> Items from a dataset:

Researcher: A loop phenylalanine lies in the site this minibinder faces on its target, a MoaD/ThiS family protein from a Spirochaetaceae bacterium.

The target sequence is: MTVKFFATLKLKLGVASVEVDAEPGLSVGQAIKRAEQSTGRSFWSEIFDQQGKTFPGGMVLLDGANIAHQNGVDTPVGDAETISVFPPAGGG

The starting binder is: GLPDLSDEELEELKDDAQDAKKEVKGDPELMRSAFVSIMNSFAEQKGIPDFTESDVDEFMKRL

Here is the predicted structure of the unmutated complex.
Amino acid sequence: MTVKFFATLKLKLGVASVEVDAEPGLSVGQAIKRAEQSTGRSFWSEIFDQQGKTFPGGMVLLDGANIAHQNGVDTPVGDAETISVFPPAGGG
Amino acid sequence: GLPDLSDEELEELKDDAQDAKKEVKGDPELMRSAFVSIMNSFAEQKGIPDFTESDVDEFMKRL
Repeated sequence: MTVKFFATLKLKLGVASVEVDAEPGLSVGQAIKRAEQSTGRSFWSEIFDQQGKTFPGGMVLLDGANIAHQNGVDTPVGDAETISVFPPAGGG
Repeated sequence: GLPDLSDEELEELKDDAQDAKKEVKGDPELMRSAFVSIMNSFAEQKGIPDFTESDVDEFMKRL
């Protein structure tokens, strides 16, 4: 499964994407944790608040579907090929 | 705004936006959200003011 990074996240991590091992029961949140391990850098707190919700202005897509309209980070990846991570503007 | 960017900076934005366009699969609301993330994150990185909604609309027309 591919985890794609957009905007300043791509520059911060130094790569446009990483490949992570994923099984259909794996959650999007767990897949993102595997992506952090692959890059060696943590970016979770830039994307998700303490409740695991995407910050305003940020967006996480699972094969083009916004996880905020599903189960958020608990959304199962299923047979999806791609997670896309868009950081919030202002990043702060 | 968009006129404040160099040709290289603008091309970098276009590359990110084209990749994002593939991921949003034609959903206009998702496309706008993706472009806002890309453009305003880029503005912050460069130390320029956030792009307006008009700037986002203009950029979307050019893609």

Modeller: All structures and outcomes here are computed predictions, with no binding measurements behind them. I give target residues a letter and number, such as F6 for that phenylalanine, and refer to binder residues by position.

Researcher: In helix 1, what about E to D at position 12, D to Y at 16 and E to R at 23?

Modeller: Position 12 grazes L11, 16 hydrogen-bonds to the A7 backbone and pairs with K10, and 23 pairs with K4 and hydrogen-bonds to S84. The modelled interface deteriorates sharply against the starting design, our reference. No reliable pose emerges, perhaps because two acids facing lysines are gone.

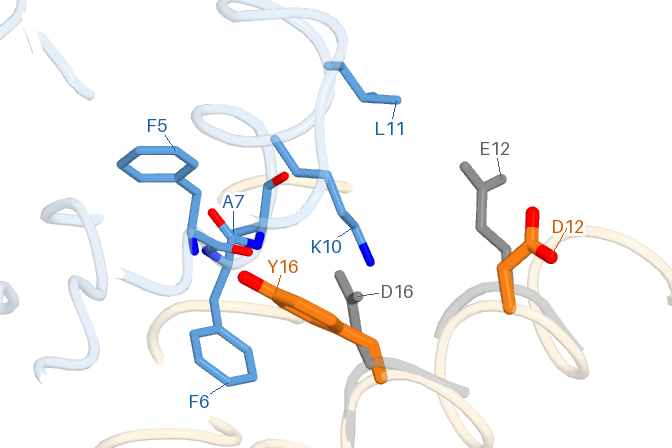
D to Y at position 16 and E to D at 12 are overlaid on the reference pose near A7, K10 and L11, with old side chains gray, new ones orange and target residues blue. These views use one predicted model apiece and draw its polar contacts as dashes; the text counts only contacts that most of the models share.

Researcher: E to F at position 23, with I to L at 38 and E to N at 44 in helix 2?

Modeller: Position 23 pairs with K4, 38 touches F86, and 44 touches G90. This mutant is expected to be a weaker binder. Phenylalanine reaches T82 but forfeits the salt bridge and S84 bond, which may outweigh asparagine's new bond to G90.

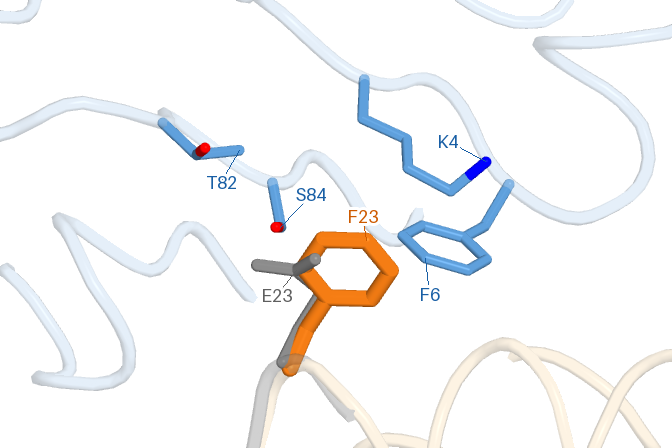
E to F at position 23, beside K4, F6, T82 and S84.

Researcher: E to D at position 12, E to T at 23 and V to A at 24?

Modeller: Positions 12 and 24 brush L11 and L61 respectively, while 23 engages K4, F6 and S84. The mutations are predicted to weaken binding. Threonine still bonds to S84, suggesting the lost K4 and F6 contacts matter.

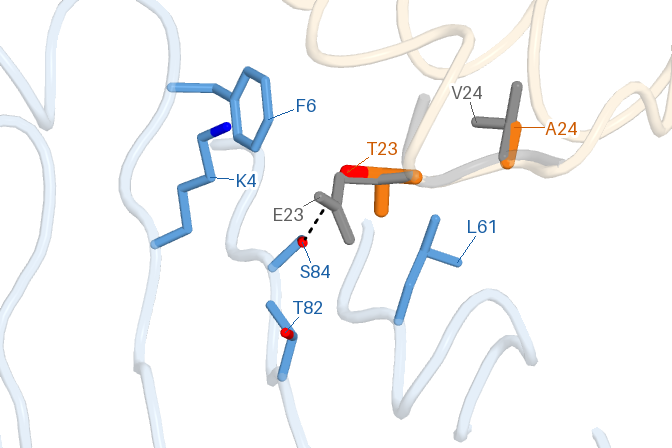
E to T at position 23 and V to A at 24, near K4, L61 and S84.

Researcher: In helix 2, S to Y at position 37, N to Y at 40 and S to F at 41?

> Directions:
Give back the records exactly, minus any pictures.

> Answer space:
Researcher: A loop phenylalanine lies in the site this minibinder faces on its target, a MoaD/ThiS family protein from a Spirochaetaceae bacterium.

The target sequence is: MTVKFFATLKLKLGVASVEVDAEPGLSVGQAIKRAEQSTGRSFWSEIFDQQGKTFPGGMVLLDGANIAHQNGVDTPVGDAETISVFPPAGGG

The starting binder is: GLPDLSDEELEELKDDAQDAKKEVKGDPELMRSAFVSIMNSFAEQKGIPDFTESDVDEFMKRL

Here is the predicted structure of the unmutated complex.
Amino acid sequence: MTVKFFATLKLKLGVASVEVDAEPGLSVGQAIKRAEQSTGRSFWSEIFDQQGKTFPGGMVLLDGANIAHQNGVDTPVGDAETISVFPPAGGG
Amino acid sequence: GLPDLSDEELEELKDDAQDAKKEVKGDPELMRSAFVSIMNSFAEQKGIPDFTESDVDEFMKRL
Repeated sequence: MTVKFFATLKLKLGVASVEVDAEPGLSVGQAIKRAEQSTGRSFWSEIFDQQGKTFPGGMVLLDGANIAHQNGVDTPVGDAETISVFPPAGGG
Repeated sequence: GLPDLSDEELEELKDDAQDAKKEVKGDPELMRSAFVSIMNSFAEQKGIPDFTESDVDEFMKRL
């Protein structure tokens, strides 16, 4: 499964994407944790608040579907090929 | 705004936006959200003011 990074996240991590091992029961949140391990850098707190919700202005897509309209980070990846991570503007 | 960017900076934005366009699969609301993330994150990185909604609309027309 591919985890794609957009905007300043791509520059911060130094790569446009990483490949992570994923099984259909794996959650999007767990897949993102595997992506952090692959890059060696943590970016979770830039994307998700303490409740695991995407910050305003940020967006996480699972094969083009916004996880905020599903189960958020608990959304199962299923047979999806791609997670896309868009950081919030202002990043702060 | 968009006129404040160099040709290289603008091309970098276009590359990110084209990749994002593939991921949003034609959903206009998702496309706008993706472009806002890309453009305003880029503005912050460069130390320029956030792009307006008009700037986002203009950029979307050019893609």

Modeller: All structures and outcomes here are computed predictions, with no binding measurements behind them. I give target residues a letter and number, such as F6 for that phenylalanine, and refer to binder residues by position.

Researcher: In helix 1, what about E to D at position 12, D to Y at 16 and E to R at 23?

Modeller: Position 12 grazes L11, 16 hydrogen-bonds to the A7 backbone and pairs with K10, and 23 pairs with K4 and hydrogen-bonds to S84. The modelled interface deteriorates sharply against the starting design, our reference. No reliable pose emerges, perhaps because two acids facing lysines are gone.

D to Y at position 16 and E to D at 12 are overlaid on the reference pose near A7, K10 and L11, with old side chains gray, new ones orange and target residues blue. These views use one predicted model apiece and draw its polar contacts as dashes; the text counts only contacts that most of the models share.

Researcher: E to F at position 23, with I to L at 38 and E to N at 44 in helix 2?

Modeller: Position 23 pairs with K4, 38 touches F86, and 44 touches G90. This mutant is expected to be a weaker binder. Phenylalanine reaches T82 but forfeits the salt bridge and S84 bond, which may outweigh asparagine's new bond to G90.

E to F at position 23, beside K4, F6, T82 and S84.

Researcher: E to D at position 12, E to T at 23 and V to A at 24?

Modeller: Positions 12 and 24 brush L11 and L61 respectively, while 23 engages K4, F6 and S84. The mutations are predicted to weaken binding. Threonine still bonds to S84, suggesting the lost K4 and F6 contacts matter.

E to T at position 23 and V to A at 24, near K4, L61 and S84.

Researcher: In helix 2, S to Y at position 37, N to Y at 40 and S to F at 41?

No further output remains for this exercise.